I agree that this is the normal case. But is the keel composed by an aluminum profile or is it filled with something that actually makes it heavier. When I look at the Internet version of Yoni drawings it is a bit hard to see what it is all about. When I talk about it I mean keel weight ratio and the difference is ballast ratio. In the last scenario the weight will be situated a lot higher and consequently be less “effective”. When hull has a 134 degree angle, it generally means that rig and sails are under water, and therefore needs “extra help” in order to turn the yacht right again.
Vent holes, sorry for bad English, I meant the windows under deck line in hull side.

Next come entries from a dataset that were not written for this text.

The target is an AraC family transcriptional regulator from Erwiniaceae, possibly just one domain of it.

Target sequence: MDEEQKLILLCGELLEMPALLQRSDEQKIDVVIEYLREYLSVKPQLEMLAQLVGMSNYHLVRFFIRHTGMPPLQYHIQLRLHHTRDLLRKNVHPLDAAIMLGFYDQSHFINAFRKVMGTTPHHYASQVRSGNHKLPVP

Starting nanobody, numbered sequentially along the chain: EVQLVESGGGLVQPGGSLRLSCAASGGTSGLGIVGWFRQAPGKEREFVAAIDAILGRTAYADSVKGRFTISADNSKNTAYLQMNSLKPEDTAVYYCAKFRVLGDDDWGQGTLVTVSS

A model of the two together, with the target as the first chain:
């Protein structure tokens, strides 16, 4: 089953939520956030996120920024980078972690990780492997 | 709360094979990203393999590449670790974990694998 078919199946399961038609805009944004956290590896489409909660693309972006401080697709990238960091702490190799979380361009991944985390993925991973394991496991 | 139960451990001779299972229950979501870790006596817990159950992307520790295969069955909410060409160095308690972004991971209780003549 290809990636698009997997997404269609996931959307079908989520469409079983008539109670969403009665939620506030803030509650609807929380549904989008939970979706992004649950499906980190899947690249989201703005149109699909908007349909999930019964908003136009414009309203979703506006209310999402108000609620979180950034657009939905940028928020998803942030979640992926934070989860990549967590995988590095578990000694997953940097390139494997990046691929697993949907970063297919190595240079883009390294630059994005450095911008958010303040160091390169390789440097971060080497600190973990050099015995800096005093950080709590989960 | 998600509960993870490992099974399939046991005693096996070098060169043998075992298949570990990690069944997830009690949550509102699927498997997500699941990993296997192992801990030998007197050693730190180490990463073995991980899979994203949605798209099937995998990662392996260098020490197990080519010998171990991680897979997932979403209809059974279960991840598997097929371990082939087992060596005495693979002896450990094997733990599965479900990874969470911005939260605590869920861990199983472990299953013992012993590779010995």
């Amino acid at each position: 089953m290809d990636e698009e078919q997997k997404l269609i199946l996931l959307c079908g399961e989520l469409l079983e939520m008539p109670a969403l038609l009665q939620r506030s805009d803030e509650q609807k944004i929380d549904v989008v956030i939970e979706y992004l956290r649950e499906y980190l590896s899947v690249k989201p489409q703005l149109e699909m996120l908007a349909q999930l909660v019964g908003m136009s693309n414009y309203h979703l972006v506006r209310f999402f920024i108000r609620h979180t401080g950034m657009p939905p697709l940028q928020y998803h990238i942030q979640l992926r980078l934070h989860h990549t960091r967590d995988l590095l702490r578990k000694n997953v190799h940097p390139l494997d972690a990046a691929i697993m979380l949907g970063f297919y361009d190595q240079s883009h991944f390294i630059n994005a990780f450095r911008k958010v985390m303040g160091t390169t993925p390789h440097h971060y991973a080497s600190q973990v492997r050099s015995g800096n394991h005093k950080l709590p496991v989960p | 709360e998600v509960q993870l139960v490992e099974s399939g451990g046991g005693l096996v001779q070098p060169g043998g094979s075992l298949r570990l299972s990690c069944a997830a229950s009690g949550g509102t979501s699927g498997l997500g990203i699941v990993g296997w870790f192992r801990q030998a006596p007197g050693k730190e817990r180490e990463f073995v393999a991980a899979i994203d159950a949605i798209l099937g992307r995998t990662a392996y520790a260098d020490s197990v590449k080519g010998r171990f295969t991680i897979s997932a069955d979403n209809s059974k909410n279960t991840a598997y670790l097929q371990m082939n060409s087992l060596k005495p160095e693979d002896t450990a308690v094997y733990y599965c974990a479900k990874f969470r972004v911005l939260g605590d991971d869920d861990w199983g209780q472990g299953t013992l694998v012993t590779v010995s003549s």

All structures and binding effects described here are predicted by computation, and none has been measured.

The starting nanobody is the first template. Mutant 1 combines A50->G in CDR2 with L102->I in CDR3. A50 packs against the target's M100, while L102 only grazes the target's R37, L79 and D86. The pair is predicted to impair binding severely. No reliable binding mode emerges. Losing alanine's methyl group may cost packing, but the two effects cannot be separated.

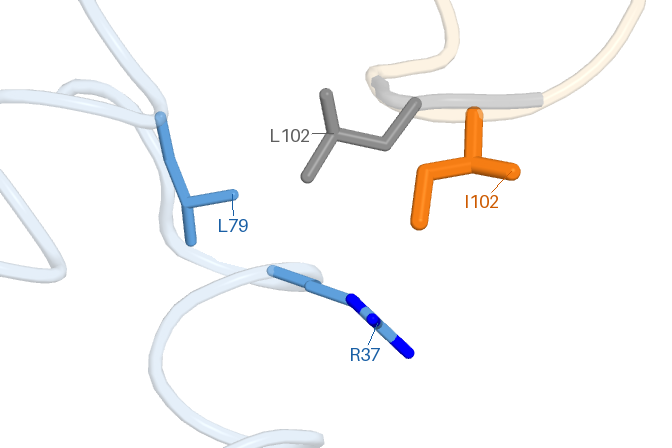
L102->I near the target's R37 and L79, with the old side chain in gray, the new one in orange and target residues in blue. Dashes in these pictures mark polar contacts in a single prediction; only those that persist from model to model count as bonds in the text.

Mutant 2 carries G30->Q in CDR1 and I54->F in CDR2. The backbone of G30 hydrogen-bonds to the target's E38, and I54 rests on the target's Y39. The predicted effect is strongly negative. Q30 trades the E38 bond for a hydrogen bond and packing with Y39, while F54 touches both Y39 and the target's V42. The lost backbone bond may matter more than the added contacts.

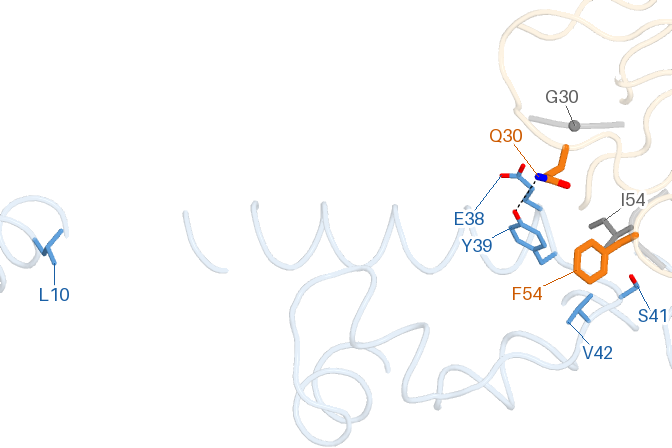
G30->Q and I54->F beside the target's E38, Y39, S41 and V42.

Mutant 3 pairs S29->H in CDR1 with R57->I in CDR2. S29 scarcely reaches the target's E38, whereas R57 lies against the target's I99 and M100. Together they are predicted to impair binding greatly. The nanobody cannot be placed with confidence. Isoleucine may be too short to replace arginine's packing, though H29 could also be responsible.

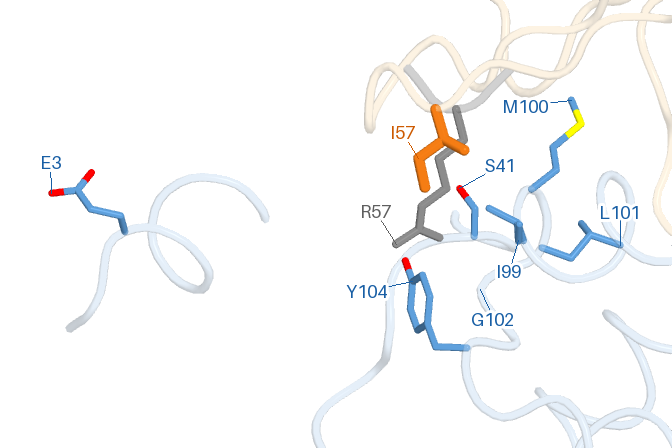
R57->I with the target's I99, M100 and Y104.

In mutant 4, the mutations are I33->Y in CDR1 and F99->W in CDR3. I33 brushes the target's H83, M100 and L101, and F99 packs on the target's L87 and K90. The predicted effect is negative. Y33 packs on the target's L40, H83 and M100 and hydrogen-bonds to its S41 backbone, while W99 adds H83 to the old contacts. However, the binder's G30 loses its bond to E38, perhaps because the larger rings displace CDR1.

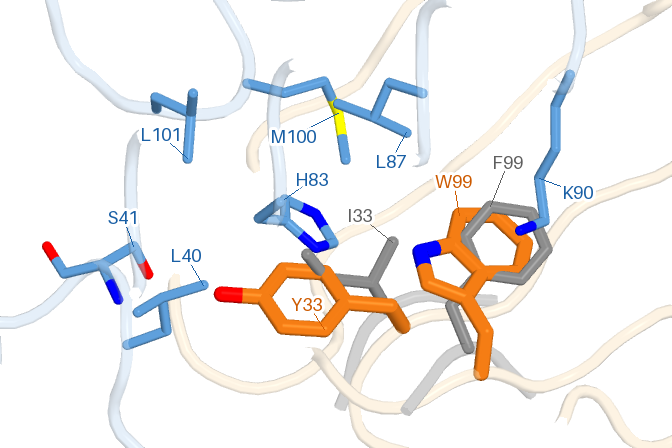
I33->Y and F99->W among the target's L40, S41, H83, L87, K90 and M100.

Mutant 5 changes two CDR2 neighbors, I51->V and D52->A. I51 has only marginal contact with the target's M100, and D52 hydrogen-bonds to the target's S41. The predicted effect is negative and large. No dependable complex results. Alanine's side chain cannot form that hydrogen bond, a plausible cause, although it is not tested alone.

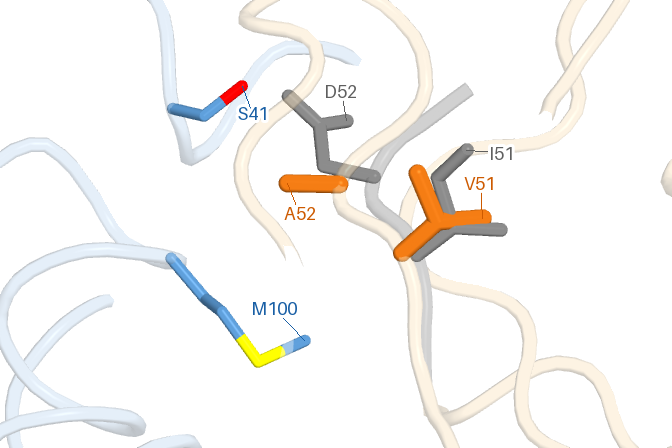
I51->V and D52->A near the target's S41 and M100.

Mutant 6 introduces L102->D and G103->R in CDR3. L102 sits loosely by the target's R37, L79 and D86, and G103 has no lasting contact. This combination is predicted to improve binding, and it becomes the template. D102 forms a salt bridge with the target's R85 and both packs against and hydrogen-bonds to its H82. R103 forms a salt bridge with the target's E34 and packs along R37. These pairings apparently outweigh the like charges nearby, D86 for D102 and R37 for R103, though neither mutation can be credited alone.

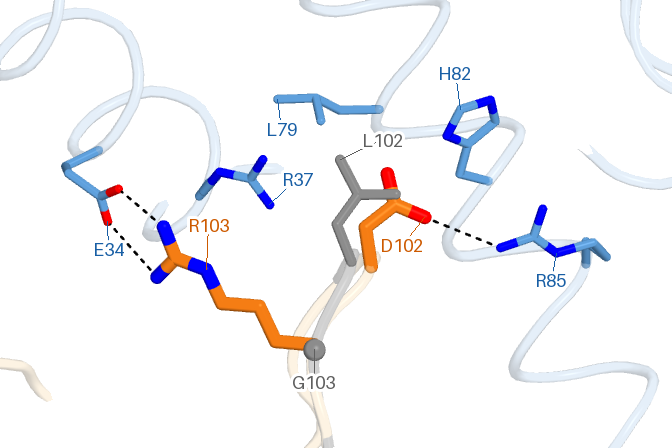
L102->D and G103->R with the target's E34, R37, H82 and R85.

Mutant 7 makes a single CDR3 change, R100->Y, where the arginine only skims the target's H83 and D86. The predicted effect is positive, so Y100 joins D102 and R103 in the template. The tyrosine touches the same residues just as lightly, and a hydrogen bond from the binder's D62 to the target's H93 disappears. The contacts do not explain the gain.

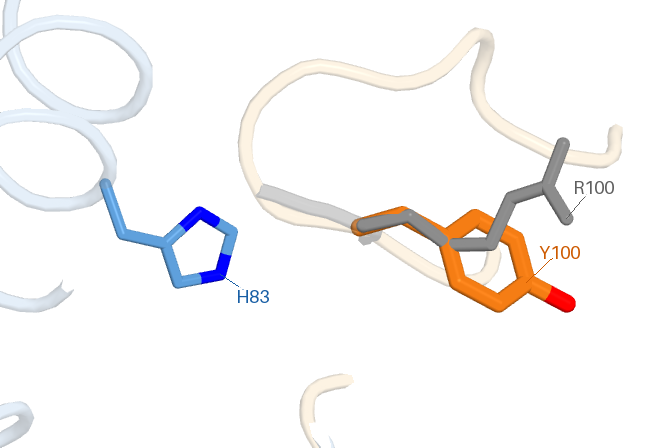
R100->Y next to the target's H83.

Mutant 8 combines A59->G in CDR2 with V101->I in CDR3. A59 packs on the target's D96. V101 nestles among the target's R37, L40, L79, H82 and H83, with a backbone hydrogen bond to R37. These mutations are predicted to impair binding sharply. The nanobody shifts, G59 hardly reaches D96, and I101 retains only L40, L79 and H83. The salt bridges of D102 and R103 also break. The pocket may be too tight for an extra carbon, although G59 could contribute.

Regardless safety glass, will it hold in survival conditions.
I’m sorry about the mast stepped on the keel, it does not show on the Internet drawing. My point is being that the mast should stand on deck in order to prevent big holes in the deck if dismasting. In order to take the load on the deck from the rig, there should be a solid piece of backup between the deck and the keel. Another reason is that the lightning can pass down to the keel construction, and thereby avoid the big explosion that derives from the gap.

Finally what are your thoughts on aluminum composite material in general? Is it the future within yacht building material?
Rudder fens is in my view the piece that protect the rudder from debris in front of the rudder. Wouldn’t it be safer, to have this constructed in a way that it could shelter the entire rudder from the immense power of downhill/downwind sailing. By balance the rudder one can assume the port handling with motor will be a lot easier, and we shouldn’t need the bow thrusters on a sailing yacht.